From the more general use of the term "poet laureate" arose its restriction in England to the office of the poet attached to the royal household, first held by Ben Jonson, for whom the position was, in its essentials, created by Charles I of England in 1617. Jonson's appointment does not seem to have been formally made as poet laureate, but his position was equivalent to that. The office was a development of the practice of earlier times, when minstrels and versifiers were part of the retinue of the King; it is recorded that Richard the Lionheart had a versificator regis (Gulielmus Peregrinus), and Henry III of England had a versificator (Master Henry); in the 15th century John Kay, also a versifier, described himself as Edward IV of England's "humble poet laureate." Moreover, the crown had shown its patronage in various ways; Chaucer had been given a pension and a perquisite of wine by Edward III of England, and Spenser a pension by Elizabeth I. W. Hamilton classes Chaucer, Gower, John Kay, Andrew Bernard, John Skelton, Robert Whittington, Richard Edwardes, Spenser and Samuel Daniel, as "volunteer Laureates."

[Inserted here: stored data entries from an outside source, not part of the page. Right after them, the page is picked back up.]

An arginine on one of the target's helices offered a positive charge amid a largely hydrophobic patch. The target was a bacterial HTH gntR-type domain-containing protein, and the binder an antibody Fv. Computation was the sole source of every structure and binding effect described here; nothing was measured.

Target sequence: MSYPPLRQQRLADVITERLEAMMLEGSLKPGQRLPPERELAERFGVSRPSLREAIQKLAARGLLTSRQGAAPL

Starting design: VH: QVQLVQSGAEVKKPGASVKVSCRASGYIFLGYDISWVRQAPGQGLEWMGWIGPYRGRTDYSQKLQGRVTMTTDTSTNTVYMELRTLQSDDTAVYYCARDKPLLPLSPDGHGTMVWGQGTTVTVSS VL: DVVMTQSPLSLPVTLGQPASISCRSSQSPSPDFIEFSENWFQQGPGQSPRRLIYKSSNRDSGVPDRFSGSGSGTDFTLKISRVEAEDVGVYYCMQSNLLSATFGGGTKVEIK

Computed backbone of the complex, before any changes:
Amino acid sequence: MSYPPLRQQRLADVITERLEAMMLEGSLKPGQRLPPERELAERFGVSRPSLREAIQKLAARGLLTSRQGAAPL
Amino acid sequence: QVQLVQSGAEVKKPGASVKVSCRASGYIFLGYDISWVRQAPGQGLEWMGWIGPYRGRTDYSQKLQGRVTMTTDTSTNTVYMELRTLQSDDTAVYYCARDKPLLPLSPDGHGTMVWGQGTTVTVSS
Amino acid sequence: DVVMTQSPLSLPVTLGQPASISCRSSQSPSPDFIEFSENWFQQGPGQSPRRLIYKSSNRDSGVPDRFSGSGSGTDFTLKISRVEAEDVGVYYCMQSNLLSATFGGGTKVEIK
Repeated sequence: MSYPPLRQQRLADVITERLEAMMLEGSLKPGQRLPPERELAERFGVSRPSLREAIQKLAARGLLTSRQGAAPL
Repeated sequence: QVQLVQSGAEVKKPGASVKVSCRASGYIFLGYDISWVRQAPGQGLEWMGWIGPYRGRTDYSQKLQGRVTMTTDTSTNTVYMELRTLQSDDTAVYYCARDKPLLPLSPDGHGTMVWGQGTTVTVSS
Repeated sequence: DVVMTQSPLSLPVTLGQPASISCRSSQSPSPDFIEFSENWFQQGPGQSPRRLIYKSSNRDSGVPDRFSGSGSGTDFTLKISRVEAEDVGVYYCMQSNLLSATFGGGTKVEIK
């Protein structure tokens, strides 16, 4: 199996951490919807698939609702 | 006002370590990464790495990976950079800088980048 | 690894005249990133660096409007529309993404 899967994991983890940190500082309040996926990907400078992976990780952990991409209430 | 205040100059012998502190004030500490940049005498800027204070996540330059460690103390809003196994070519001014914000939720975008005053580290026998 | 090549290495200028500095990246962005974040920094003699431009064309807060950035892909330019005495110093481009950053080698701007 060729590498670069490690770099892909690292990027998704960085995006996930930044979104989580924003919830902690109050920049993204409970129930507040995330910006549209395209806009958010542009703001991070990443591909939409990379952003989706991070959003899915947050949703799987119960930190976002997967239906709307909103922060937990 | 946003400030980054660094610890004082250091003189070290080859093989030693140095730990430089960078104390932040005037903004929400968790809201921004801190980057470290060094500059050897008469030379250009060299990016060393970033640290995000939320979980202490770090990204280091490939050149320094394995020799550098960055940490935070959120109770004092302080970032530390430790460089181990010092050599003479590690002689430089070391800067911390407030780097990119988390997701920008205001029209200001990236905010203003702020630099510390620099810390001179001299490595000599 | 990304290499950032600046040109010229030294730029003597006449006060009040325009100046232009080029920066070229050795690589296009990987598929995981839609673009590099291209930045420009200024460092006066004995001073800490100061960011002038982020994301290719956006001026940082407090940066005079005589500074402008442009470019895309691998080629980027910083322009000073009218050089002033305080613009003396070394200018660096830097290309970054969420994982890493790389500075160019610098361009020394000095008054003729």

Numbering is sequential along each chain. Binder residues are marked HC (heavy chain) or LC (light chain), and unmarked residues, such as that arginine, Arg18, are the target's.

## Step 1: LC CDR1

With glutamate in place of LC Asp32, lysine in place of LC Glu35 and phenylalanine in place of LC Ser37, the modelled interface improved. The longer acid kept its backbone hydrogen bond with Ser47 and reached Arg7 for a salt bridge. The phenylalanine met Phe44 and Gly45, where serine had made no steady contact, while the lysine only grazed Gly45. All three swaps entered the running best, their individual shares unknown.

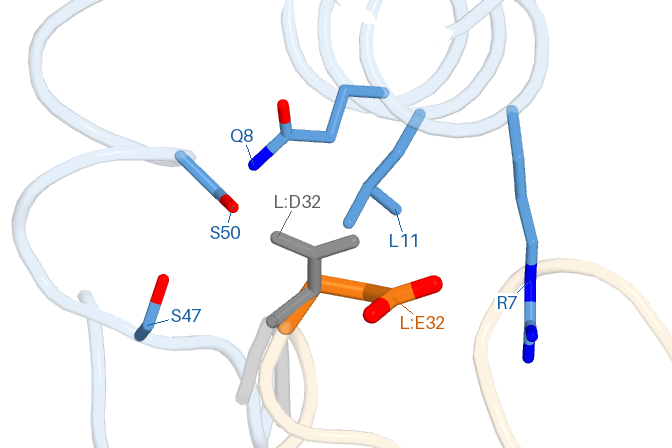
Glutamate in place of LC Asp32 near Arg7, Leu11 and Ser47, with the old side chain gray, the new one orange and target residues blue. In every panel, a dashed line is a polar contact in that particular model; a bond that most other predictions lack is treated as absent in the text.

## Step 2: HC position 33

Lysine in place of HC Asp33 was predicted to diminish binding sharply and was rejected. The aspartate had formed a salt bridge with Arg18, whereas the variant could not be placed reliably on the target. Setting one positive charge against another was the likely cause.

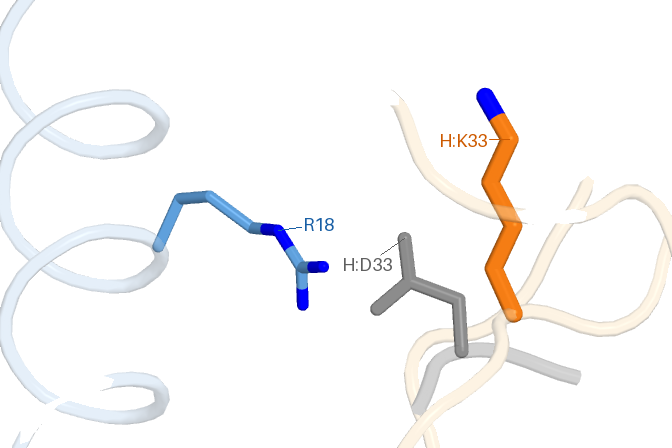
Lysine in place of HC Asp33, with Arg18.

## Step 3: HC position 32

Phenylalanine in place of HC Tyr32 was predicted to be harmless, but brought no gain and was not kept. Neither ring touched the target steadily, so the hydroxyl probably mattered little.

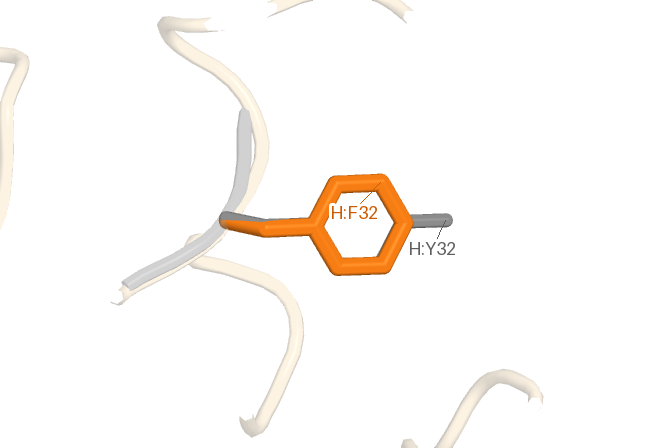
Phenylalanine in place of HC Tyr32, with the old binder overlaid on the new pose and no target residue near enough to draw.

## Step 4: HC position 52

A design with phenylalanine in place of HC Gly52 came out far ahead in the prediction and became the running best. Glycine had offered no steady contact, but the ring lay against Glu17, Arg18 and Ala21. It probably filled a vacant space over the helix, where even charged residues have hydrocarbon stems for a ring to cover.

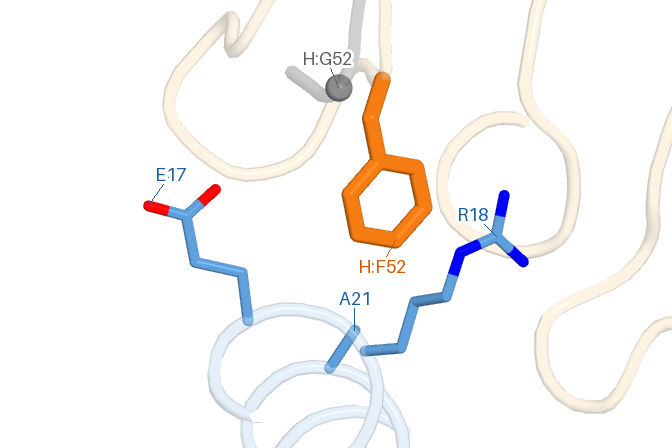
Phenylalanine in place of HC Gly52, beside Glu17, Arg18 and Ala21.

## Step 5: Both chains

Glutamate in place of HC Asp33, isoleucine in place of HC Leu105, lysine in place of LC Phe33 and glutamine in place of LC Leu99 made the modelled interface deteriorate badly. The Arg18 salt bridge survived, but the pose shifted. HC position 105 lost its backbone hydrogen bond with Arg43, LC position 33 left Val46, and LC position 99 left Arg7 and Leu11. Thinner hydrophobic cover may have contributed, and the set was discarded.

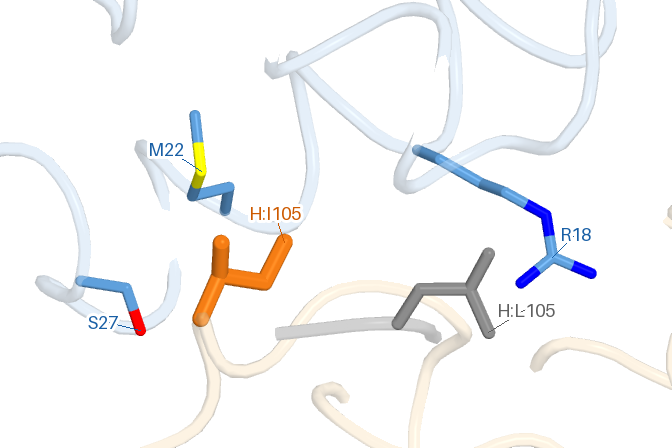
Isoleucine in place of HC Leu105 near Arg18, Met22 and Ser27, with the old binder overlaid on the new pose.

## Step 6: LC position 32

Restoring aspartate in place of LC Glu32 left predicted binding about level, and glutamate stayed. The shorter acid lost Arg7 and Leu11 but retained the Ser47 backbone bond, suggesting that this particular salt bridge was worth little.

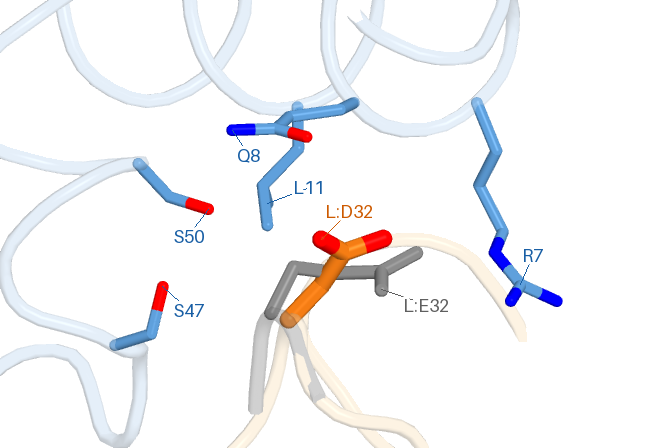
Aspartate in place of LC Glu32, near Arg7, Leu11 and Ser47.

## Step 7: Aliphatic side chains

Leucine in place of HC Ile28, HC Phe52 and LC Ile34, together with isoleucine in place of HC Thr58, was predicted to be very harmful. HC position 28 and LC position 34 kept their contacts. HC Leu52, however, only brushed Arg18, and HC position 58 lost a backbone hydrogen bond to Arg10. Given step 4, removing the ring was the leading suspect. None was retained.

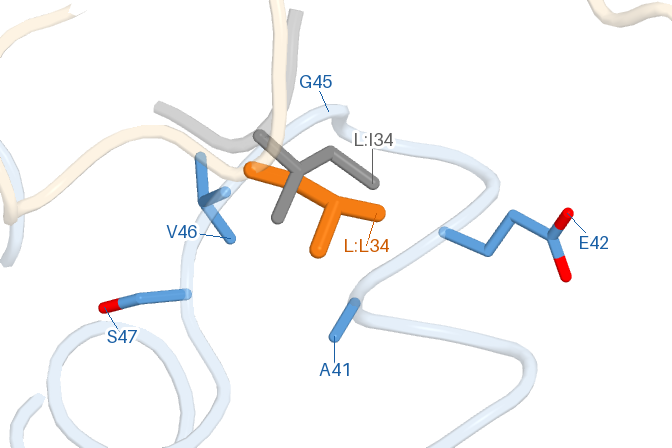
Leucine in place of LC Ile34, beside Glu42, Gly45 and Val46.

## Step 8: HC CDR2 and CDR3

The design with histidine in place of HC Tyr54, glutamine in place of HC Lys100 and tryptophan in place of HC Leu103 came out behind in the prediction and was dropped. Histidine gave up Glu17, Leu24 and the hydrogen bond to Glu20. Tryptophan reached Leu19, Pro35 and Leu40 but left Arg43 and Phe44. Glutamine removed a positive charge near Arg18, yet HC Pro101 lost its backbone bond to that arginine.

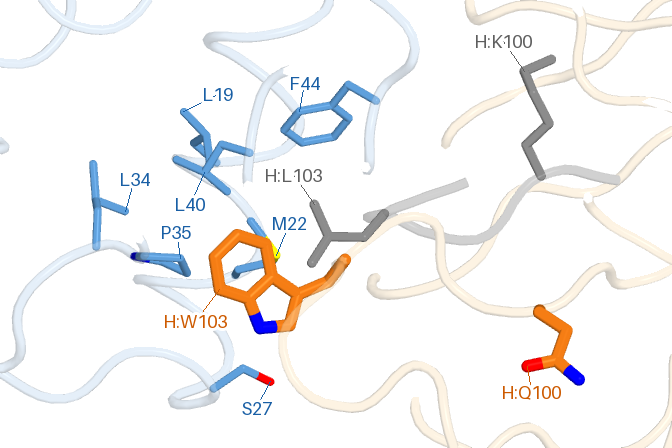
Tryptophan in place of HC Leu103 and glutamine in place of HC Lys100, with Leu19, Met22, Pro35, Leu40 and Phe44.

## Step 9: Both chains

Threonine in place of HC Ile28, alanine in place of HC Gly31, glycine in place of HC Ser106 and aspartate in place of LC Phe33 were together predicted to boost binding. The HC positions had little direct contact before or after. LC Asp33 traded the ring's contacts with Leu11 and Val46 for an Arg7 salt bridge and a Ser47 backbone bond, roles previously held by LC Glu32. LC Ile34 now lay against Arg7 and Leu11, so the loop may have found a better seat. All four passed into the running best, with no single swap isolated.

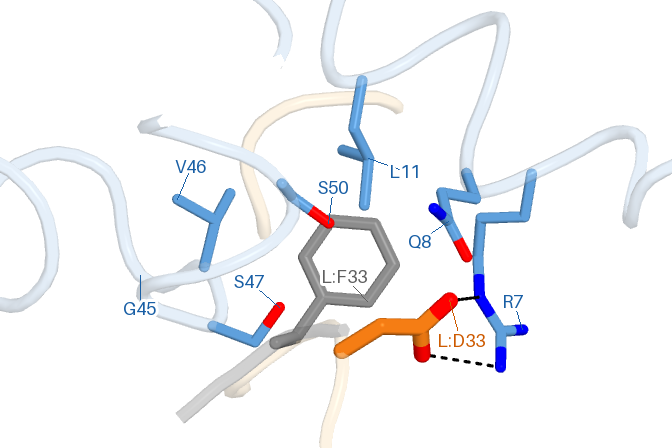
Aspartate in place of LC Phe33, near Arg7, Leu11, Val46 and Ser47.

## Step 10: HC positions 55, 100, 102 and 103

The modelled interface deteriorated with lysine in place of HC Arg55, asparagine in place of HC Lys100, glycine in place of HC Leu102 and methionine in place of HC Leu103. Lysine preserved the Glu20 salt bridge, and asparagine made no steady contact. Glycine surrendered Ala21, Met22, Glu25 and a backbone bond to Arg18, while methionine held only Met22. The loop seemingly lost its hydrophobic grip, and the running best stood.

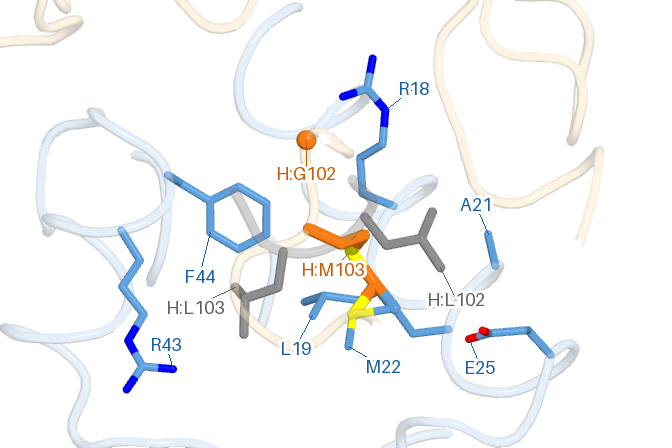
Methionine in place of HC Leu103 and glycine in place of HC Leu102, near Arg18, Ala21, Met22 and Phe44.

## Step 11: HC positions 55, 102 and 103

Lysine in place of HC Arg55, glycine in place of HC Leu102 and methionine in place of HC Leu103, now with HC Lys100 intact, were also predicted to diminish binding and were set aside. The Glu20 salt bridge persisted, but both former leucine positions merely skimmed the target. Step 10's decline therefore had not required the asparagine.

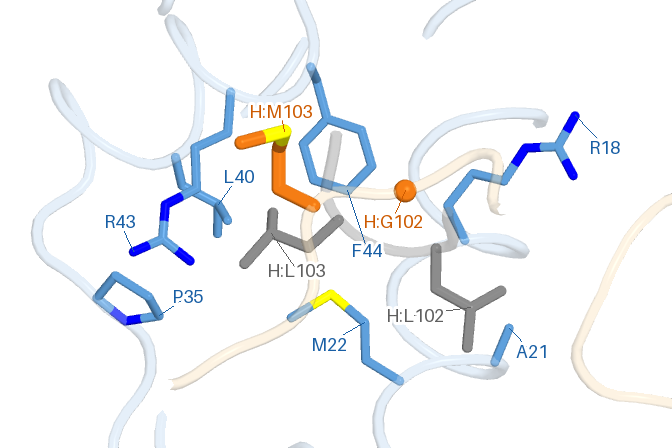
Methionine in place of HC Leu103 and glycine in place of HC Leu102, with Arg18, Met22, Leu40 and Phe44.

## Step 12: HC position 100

Sir William Davenant succeeded Jonson in 1638, and the title of poet laureate was conferred by letters patent on John Dryden in 1670 two years after Davenant's death, coupled with a pension of £300 and a butt of Canary Islands wine. The post then became a regular institution, though the emoluments varied, Dryden's successors being T. Shadwell, who originated annual birthday and New Year odes; Nahum Tate; Nicholas Rowe; Laurence Eusden; Colley Cibber; William Whitehead; Thomas Warton; Henry James Pye; Robert Southey; William Wordsworth; Alfred Tennyson; and, four years after Tennyson's death, Alfred Austin. The office took on a new luster from the personal distinction of Southey, Wordsworth and Tennyson; it had fallen into contempt before Southey, and on Tennyson's death there was a considerable feeling that no possible successor was acceptable, William Morris and Algernon Charles Swinburne being hardly court poets. Eventually, however, the undesirability of breaking with tradition for temporary reasons, and thus severing the one official link between literature and the state, prevailed over the protests against following Tennyson by any one of inferior genius. Abolition was similarly advocated when Thomas Warton and William Wordsworth died. The poet laureate, being a court official, was considered responsible for producing formal and appropriate verses on birthdays and state occasions; but his activity in this respect has varied, according to circumstances, and the custom ceased to be obligatory after Pye's death. Wordsworth stipulated, before accepting the honor, that no formal effusions from him should be considered a necessity; but Tennyson was generally happy in his numerous poems of this class. The emoluments of the post have varied; Ben Jonson first received a pension of 100 marks, and later an annual "terse of Canary wine." To Pye an allowance of £27 was made, instead of the wine. Tennyson drew £72 a year from the Lord Chamberlain's department, and £27 from the Lord Steward's in lieu of the "butt of sack."

===Drag laureate===

D'Arcy Drollinger was appointed San Francisco’s first drag laureate in May 2023. The role consists of serving as an ambassador for San Francisco's LGBTQ+, arts, nightlife, and entertainment communities.

Pickle Drag Queen became West Hollywood's first drag laureate on International Drag Day, July 16, 2023.